### PROBLEM DETAILS
What is needed here is an exact repetition of the records below, beginning at the line that has "R11D laid onto" and stopping after the line that has "L4R/L9K/L62D altered three".
---+---
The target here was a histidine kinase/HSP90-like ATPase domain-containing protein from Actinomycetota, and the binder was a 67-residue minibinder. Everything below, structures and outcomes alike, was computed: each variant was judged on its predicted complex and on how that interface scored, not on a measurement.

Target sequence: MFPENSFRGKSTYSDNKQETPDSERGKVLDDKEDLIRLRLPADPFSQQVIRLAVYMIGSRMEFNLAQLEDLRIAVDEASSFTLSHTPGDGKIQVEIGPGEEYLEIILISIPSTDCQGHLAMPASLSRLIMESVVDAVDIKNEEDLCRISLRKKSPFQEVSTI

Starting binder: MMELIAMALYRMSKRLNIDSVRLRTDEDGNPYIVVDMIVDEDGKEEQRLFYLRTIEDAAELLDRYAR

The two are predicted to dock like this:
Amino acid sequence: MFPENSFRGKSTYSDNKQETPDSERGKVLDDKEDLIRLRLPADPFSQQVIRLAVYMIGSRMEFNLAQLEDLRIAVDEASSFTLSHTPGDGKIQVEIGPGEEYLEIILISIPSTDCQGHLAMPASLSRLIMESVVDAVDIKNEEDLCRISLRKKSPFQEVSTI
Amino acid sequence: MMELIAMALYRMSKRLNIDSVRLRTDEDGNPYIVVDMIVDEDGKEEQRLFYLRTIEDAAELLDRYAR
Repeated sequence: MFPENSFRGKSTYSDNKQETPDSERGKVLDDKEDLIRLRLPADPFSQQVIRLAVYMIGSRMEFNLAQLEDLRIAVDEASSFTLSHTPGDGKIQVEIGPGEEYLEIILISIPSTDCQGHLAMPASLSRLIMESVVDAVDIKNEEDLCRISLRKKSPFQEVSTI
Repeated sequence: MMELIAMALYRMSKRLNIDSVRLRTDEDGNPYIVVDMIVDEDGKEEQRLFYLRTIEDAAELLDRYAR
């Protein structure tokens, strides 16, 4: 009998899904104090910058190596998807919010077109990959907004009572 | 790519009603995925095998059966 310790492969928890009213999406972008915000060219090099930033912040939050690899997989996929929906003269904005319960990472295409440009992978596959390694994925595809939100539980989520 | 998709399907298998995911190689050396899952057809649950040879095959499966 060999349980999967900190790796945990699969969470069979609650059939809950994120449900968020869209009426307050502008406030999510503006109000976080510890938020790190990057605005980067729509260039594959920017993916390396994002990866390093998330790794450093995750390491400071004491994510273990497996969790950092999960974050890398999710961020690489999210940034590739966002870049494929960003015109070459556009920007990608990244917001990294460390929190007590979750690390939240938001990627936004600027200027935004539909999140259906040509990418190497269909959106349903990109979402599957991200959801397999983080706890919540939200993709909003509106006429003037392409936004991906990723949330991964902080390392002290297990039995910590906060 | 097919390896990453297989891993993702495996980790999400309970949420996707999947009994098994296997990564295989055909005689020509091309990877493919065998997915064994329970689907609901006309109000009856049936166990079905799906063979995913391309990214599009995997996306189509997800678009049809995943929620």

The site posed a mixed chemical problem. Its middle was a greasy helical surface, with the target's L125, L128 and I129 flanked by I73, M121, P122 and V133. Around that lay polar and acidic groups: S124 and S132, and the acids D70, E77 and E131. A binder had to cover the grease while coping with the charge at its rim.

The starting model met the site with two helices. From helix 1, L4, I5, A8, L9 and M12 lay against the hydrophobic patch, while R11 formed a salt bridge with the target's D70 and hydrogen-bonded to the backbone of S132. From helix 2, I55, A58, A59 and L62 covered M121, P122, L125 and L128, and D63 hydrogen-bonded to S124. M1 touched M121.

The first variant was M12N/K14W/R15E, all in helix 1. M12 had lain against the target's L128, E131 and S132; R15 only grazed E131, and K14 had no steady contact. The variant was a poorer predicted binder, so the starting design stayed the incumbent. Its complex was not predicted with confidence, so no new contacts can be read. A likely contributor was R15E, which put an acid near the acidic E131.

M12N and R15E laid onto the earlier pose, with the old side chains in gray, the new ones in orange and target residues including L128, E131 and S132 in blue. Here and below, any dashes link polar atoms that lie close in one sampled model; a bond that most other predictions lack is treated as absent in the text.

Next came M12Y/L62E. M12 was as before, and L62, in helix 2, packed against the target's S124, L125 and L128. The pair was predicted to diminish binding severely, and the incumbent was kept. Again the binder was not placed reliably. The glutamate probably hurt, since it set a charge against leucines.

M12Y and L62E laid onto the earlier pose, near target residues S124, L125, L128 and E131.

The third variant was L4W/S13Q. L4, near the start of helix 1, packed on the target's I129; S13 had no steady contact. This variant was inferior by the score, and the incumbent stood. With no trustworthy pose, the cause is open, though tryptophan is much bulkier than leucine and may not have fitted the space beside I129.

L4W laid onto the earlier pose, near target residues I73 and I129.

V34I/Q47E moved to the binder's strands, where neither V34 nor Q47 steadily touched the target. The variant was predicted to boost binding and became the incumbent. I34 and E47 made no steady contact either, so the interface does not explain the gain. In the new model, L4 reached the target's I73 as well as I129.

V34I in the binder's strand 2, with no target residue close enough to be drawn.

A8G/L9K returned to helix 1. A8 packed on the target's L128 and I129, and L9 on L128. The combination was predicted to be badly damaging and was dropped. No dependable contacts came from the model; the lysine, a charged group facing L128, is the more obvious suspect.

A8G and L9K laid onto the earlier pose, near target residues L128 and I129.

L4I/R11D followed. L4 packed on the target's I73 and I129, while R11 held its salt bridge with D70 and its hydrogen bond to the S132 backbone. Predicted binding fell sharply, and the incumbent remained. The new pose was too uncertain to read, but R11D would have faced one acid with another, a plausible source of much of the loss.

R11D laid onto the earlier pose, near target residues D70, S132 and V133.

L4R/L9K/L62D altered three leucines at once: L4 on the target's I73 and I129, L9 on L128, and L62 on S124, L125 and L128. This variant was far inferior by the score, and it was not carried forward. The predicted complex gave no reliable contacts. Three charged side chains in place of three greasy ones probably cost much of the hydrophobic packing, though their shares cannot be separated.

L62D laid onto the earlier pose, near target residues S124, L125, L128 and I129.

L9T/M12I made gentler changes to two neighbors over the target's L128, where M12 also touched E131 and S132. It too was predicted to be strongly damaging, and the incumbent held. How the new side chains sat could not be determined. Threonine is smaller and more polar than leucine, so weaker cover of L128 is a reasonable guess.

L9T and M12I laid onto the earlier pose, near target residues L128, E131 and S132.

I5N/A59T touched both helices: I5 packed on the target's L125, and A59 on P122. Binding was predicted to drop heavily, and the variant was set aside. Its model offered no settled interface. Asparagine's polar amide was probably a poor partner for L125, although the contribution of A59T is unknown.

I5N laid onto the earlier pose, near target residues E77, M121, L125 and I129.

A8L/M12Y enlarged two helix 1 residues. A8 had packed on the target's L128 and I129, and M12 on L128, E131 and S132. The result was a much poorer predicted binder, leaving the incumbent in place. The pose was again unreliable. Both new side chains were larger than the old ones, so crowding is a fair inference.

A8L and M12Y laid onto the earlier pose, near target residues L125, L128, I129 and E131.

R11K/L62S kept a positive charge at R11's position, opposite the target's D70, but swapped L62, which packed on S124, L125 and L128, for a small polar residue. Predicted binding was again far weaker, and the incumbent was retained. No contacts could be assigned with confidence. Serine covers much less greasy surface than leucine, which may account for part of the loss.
---+---
### EXERCISE SOLUTION
R11D laid onto the earlier pose, near target residues D70, S132 and V133.

L4R/L9K/L62D altered three leucines at once: L4 on the target's I73 and I129, L9 on L128, and L62 on S124, L125 and L128. This variant was far inferior by the score, and it was not carried forward. The predicted complex gave no reliable contacts. Three charged side chains in place of three greasy ones probably cost much of the hydrophobic packing, though their shares cannot be separated.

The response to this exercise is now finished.